Вчера вышел. Смотрю, а у входа в продуктовый «сапог» стоит. Кузов открыт. В кузове мешки с картошкой — сетки по тридцать килограммов. И никого. А я ведь всю неделю думал про спонтанность. Готовился к ней изо всех сил. Совершенно извёлся по поводу заданности своих психических реакций. Аппетит стал терять на третьей перемене блюд. Короче, схватил я мешок с картошкой и побежал. Куда побежал, зачем побежал — Бердяев знает. Бегу и прямо чувствую, как трещит по швам мировой детерминизм. На самом деле это сетка трещала. Дырявая попалась. Я не столько бежал с картошкой, сколько сеял её в асфальт.
Вдруг крики сзади. Обернулся. Погоня. Двое среднеазиатов сели на хвост. Бросил картошку (вот это у меня уже спонтанно получилось), припустил во всю прыть. А среднеазиты всё равно бегут. Забежал в подъезд. Постучал в первую попавшуюся дверь. Девушка лет тридцати открыла. В халате. Без кольца. Утомлённая жизнью. Пустите, говорю, я читал Бердяева близко к сердцу и теперь за мной погоня! Впустила. Зачем, почему — Бердяев знает. Через два часа ушёл. Если, говорю, сын будет — Колей назови. Хоть в Кламар уезжай, честное слово.

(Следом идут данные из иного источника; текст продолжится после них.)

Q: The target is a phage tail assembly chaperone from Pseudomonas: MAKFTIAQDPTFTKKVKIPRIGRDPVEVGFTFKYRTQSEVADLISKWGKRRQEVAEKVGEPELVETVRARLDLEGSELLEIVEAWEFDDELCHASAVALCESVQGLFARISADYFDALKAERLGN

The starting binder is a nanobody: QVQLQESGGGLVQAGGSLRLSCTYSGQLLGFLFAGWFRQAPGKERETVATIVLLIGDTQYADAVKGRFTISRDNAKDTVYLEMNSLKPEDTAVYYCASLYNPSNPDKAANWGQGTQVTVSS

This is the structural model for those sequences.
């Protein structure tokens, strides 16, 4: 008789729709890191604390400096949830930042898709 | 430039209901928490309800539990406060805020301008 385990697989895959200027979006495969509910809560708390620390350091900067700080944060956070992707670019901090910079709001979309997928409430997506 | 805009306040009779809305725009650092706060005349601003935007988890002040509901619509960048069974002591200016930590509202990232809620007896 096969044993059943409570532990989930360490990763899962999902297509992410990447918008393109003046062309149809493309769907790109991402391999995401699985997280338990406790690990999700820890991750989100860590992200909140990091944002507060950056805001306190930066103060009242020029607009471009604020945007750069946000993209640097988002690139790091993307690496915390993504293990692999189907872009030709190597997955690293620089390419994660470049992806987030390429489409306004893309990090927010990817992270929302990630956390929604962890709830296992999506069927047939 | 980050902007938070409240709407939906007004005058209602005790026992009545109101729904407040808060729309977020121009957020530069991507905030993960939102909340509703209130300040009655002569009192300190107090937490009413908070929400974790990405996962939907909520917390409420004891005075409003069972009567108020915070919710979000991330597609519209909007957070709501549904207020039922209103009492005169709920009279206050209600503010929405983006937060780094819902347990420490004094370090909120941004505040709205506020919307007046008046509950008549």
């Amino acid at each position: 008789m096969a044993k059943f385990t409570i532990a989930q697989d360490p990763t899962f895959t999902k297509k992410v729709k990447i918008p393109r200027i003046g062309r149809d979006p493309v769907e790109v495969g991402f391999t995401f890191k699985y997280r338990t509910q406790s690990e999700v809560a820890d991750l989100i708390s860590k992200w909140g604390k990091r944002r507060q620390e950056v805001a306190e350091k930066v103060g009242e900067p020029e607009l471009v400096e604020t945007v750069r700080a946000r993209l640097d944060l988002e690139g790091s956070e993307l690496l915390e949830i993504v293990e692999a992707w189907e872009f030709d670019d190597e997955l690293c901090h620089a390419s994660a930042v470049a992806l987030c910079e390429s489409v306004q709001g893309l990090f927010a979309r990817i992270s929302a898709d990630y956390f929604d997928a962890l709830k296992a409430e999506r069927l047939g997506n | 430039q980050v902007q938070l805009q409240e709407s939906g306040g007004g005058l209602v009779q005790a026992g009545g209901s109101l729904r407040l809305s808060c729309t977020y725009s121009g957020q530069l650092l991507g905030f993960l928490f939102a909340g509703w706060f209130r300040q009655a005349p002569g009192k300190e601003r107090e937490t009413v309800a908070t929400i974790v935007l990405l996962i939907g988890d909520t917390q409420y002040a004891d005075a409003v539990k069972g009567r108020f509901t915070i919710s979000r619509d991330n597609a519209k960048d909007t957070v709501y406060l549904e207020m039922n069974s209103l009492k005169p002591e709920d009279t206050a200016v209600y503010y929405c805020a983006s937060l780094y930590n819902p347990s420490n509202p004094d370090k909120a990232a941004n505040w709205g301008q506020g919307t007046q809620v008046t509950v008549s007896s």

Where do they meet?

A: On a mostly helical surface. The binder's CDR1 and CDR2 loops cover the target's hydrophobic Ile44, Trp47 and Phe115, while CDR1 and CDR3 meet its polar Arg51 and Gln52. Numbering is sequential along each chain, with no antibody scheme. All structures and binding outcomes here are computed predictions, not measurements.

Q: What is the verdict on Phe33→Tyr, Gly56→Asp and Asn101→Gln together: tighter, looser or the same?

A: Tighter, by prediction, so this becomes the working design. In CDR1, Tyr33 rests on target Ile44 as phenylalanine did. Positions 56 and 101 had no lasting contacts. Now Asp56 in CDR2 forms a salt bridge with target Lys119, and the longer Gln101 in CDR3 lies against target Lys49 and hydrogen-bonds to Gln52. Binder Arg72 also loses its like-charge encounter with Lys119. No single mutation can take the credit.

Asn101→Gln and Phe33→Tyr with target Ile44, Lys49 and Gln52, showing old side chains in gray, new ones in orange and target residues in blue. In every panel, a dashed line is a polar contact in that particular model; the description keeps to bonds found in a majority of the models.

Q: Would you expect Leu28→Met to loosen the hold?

А на обратном пути я вот о чём подумал. Почему водку и сигареты продают по паспорту, а Бердяева просто так? Не разумнее ли продавать его и по паспорту, и по диплому о высшем образовании, чтобы Николай Александрович не творил в неподготовленных умах деятельную смуту? Да и других философов надо бы продавать с осторожностью. И не только философов. Почему тело можно кочевряжить с восемнадцати, а увлекаться философией — в любом возрасте? От среднеазиатов я ведь мог бы и не уйти.